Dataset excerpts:
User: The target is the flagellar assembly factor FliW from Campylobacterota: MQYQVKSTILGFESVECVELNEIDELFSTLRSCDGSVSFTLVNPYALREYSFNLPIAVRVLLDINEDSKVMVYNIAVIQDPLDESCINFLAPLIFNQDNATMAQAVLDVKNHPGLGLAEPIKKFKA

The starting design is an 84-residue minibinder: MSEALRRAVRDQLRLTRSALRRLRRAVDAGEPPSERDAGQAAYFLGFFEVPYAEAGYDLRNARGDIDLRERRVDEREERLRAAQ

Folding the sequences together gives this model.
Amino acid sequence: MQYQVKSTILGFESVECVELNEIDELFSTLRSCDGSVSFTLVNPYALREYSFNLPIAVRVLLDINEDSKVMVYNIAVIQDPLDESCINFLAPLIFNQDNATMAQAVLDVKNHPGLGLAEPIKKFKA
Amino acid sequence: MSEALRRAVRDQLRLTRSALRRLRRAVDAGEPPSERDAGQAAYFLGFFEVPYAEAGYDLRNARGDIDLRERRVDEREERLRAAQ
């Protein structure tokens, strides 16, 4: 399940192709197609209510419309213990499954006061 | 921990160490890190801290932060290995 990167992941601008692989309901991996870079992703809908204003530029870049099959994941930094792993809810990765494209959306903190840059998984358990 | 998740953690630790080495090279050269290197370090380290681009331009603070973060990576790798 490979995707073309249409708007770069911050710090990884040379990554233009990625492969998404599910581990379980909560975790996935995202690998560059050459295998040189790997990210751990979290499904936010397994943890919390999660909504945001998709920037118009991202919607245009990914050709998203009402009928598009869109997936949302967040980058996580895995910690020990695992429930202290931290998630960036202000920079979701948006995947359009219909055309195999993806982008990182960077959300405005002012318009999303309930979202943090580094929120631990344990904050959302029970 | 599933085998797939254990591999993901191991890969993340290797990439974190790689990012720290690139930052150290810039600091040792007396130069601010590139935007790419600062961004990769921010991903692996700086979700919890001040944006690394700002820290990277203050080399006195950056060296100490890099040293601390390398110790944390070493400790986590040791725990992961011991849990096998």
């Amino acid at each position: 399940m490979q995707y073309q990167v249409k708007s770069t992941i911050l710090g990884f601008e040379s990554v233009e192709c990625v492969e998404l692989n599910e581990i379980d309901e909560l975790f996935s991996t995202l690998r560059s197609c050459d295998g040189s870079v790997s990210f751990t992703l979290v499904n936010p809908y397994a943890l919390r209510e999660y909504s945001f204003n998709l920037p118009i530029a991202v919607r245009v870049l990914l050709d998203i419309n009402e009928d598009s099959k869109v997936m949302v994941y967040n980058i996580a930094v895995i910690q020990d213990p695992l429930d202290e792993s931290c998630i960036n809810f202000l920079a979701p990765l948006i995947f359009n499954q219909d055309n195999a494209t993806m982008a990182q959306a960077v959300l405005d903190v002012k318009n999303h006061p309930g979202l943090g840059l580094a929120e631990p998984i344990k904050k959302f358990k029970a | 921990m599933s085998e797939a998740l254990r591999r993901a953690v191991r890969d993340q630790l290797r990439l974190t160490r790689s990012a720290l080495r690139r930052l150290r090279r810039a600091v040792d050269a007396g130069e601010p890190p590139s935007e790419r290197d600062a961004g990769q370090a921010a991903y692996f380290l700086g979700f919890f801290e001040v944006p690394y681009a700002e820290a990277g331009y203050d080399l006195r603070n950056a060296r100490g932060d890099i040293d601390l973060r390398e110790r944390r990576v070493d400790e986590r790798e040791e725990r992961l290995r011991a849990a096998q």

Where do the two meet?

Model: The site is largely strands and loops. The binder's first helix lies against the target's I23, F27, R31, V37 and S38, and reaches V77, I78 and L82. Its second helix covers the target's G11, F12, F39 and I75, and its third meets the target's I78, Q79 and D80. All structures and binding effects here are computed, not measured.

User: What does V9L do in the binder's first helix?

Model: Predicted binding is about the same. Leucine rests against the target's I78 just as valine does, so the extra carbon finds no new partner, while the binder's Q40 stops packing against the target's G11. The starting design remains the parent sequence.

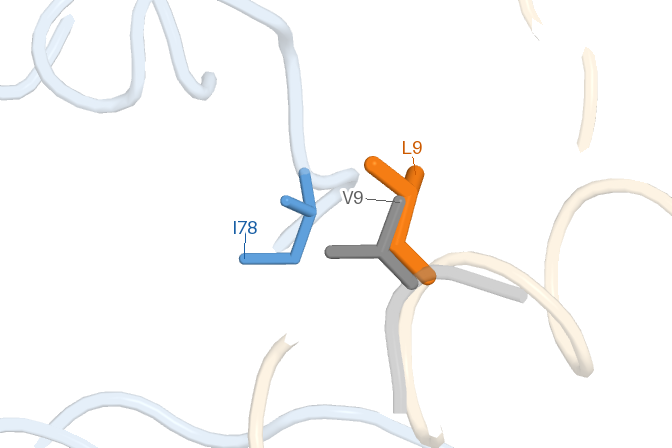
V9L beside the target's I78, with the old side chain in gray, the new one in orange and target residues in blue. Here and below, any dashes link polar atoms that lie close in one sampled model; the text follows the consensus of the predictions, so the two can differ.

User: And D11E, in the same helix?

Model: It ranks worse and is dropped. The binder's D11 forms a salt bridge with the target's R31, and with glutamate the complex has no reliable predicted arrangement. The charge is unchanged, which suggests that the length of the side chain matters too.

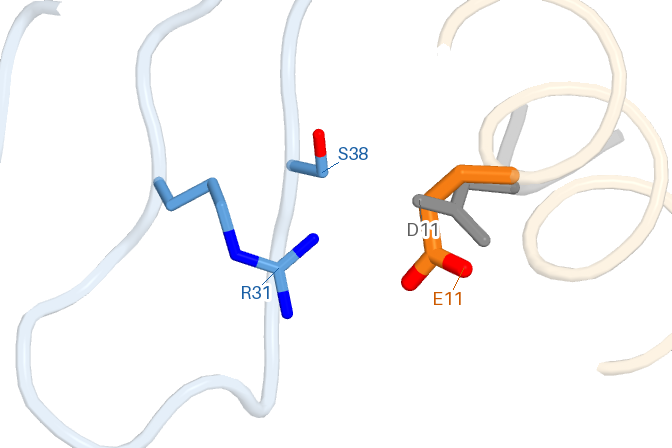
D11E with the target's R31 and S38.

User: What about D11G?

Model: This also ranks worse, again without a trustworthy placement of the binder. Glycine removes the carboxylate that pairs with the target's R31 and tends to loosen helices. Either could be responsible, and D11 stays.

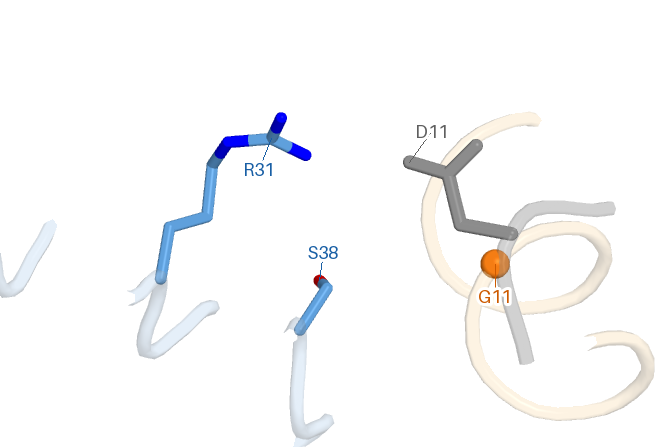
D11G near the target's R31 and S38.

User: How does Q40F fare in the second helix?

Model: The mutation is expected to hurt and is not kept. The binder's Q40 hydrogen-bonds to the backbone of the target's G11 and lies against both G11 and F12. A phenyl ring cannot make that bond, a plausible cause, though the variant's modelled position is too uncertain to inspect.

* Task objective
What is needed is an exact copy of the lines above, from the one containing "User: What does" through the one containing "Model: Predicted binding", with nothing added.

* Answer to this task
User: What does V9L do in the binder's first helix?

Model: Predicted binding is about the same. Leucine rests against the target's I78 just as valine does, so the extra carbon finds no new partner, while the binder's Q40 stops packing against the target's G11. The starting design remains the parent sequence.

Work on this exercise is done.